(Stored data entries)
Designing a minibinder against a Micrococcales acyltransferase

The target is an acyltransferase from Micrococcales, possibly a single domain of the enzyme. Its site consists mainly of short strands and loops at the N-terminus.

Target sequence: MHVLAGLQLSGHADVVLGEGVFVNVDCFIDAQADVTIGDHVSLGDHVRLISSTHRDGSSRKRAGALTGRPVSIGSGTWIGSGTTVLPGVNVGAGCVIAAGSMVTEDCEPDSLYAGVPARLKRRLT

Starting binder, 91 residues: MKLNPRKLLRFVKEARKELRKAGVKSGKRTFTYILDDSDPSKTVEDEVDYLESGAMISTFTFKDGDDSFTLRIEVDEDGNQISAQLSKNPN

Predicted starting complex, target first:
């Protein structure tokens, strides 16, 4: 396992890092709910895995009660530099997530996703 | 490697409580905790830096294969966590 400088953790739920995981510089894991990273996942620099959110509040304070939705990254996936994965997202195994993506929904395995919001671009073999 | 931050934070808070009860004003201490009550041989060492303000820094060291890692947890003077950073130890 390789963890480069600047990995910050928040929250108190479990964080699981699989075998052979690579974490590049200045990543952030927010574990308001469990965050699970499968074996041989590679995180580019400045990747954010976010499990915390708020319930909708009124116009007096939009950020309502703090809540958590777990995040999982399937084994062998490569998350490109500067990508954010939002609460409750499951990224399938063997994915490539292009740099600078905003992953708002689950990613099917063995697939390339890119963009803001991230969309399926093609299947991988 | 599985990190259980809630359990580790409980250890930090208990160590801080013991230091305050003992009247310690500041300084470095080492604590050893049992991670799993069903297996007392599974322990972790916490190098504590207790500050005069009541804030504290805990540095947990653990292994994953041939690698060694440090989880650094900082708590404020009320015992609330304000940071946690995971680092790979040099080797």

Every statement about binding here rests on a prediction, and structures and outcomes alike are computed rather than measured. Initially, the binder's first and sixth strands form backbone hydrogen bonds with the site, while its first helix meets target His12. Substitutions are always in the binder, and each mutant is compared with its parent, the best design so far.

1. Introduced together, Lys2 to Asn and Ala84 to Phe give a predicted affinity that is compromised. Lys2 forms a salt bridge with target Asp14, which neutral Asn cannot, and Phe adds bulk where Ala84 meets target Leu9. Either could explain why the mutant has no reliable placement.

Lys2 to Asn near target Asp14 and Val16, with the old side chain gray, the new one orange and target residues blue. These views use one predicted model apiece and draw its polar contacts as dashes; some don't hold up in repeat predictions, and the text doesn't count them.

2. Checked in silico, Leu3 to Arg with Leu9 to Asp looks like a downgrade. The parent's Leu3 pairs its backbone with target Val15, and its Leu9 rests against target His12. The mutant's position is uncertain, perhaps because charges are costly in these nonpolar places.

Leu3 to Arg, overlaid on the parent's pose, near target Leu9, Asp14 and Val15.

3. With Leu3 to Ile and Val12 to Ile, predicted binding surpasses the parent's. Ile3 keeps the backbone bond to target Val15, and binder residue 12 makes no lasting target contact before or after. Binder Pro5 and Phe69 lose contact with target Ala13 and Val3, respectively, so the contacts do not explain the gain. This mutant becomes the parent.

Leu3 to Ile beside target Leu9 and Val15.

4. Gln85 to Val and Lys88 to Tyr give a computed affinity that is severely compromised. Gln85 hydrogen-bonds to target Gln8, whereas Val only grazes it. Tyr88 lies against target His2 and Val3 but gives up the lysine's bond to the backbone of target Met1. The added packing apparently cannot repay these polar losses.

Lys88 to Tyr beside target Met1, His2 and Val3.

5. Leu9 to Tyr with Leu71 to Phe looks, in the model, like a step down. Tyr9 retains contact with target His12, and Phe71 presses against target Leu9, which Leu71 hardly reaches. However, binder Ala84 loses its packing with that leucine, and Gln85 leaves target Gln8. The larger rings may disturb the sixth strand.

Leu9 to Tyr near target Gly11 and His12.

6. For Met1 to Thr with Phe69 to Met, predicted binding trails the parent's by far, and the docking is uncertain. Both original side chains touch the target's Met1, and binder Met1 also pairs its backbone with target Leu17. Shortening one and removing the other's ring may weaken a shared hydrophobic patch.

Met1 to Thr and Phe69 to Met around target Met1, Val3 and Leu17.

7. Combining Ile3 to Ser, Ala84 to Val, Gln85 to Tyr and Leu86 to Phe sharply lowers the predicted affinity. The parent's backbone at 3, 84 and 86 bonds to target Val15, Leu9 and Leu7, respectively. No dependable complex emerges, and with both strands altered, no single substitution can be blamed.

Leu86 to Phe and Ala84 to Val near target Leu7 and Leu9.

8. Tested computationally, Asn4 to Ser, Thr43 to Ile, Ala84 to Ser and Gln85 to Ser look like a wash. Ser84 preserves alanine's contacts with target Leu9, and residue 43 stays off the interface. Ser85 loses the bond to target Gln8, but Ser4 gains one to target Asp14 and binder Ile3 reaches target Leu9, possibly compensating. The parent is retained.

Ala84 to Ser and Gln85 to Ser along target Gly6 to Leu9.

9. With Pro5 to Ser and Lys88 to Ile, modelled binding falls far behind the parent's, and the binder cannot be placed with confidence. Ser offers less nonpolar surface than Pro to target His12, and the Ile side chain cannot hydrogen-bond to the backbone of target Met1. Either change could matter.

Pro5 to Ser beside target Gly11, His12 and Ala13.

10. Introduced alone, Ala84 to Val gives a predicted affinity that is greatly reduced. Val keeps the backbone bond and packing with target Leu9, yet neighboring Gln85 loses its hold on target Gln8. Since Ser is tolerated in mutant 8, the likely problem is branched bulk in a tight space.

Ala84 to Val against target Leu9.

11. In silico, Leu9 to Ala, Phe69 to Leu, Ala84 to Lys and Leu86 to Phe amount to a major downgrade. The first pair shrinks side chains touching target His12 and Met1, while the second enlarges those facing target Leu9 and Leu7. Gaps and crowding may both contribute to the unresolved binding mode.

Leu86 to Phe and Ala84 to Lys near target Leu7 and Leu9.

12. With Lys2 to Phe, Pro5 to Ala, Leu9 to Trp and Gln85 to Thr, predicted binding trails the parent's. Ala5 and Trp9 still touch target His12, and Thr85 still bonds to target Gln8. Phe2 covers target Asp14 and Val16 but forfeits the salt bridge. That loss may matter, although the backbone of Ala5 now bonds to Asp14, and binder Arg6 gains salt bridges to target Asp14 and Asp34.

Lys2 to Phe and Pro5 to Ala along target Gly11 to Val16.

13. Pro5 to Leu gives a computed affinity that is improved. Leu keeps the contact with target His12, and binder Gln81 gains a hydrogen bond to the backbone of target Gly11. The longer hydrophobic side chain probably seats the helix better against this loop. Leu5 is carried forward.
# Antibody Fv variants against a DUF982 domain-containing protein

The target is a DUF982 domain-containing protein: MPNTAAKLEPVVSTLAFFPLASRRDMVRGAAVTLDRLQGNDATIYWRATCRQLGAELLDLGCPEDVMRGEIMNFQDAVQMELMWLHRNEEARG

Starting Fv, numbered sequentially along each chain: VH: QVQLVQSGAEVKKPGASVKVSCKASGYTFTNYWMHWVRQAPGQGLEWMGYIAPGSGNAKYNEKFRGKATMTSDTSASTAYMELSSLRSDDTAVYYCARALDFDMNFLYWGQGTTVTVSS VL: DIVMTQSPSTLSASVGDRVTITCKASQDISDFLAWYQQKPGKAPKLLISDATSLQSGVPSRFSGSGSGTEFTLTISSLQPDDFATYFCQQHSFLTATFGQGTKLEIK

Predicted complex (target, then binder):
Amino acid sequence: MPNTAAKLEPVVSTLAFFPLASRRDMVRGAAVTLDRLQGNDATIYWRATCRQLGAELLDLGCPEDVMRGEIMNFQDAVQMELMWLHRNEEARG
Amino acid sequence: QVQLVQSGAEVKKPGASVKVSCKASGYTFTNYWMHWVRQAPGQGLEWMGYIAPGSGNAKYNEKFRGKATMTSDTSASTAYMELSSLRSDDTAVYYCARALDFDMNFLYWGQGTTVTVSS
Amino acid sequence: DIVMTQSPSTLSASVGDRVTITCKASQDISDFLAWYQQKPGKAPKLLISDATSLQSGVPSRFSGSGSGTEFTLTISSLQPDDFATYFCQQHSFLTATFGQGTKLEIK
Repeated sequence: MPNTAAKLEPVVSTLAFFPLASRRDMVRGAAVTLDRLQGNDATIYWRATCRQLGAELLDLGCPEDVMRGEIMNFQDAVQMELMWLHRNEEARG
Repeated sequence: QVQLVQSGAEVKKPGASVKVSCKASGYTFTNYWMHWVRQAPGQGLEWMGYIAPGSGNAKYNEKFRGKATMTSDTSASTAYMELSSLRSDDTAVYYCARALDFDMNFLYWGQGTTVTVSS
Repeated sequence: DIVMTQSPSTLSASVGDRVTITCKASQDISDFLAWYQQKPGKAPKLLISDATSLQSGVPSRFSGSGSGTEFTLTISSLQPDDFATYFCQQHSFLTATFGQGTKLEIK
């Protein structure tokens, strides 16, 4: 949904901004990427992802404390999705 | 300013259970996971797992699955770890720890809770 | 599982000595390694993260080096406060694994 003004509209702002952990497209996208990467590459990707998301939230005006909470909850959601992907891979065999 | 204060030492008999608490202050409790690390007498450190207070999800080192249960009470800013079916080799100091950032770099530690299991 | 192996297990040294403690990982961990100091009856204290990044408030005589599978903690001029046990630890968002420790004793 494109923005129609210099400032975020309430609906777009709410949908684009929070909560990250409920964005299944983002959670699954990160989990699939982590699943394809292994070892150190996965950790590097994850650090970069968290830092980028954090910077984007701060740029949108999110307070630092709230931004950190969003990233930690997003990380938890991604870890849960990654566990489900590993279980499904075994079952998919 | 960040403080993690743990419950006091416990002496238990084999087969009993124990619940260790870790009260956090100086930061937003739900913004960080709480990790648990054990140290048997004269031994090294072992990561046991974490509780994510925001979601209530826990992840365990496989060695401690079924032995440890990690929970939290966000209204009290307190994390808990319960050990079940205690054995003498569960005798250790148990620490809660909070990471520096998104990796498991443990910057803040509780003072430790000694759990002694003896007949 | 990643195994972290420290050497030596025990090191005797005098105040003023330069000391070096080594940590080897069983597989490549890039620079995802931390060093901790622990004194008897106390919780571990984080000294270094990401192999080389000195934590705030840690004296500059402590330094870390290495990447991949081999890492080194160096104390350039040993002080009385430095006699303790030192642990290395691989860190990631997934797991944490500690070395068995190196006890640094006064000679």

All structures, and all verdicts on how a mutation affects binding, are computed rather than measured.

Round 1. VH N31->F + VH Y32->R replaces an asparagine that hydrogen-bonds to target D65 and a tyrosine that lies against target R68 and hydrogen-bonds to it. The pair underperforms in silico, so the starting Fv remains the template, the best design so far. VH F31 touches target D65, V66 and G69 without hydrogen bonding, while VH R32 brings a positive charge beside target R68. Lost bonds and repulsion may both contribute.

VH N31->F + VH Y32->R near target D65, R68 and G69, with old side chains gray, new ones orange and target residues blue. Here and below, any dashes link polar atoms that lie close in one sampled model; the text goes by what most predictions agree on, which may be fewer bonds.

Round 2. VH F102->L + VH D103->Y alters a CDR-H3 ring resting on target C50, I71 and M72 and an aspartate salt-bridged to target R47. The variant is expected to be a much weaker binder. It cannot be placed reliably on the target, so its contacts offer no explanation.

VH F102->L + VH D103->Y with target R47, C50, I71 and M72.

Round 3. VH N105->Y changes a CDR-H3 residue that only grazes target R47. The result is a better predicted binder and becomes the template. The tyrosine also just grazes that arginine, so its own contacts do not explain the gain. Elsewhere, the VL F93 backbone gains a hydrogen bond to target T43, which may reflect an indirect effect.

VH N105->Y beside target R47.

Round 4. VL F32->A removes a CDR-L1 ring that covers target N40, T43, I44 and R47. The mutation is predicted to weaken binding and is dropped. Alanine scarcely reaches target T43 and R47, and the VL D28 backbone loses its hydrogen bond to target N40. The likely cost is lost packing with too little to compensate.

Work order — All that belongs in the answer is the lines from the start of the entries above through the line containing "Predicted starting complex, target", each given exactly.

Answer box —
Designing a minibinder against a Micrococcales acyltransferase

The target is an acyltransferase from Micrococcales, possibly a single domain of the enzyme. Its site consists mainly of short strands and loops at the N-terminus.

Target sequence: MHVLAGLQLSGHADVVLGEGVFVNVDCFIDAQADVTIGDHVSLGDHVRLISSTHRDGSSRKRAGALTGRPVSIGSGTWIGSGTTVLPGVNVGAGCVIAAGSMVTEDCEPDSLYAGVPARLKRRLT

Starting binder, 91 residues: MKLNPRKLLRFVKEARKELRKAGVKSGKRTFTYILDDSDPSKTVEDEVDYLESGAMISTFTFKDGDDSFTLRIEVDEDGNQISAQLSKNPN

Predicted starting complex, target first:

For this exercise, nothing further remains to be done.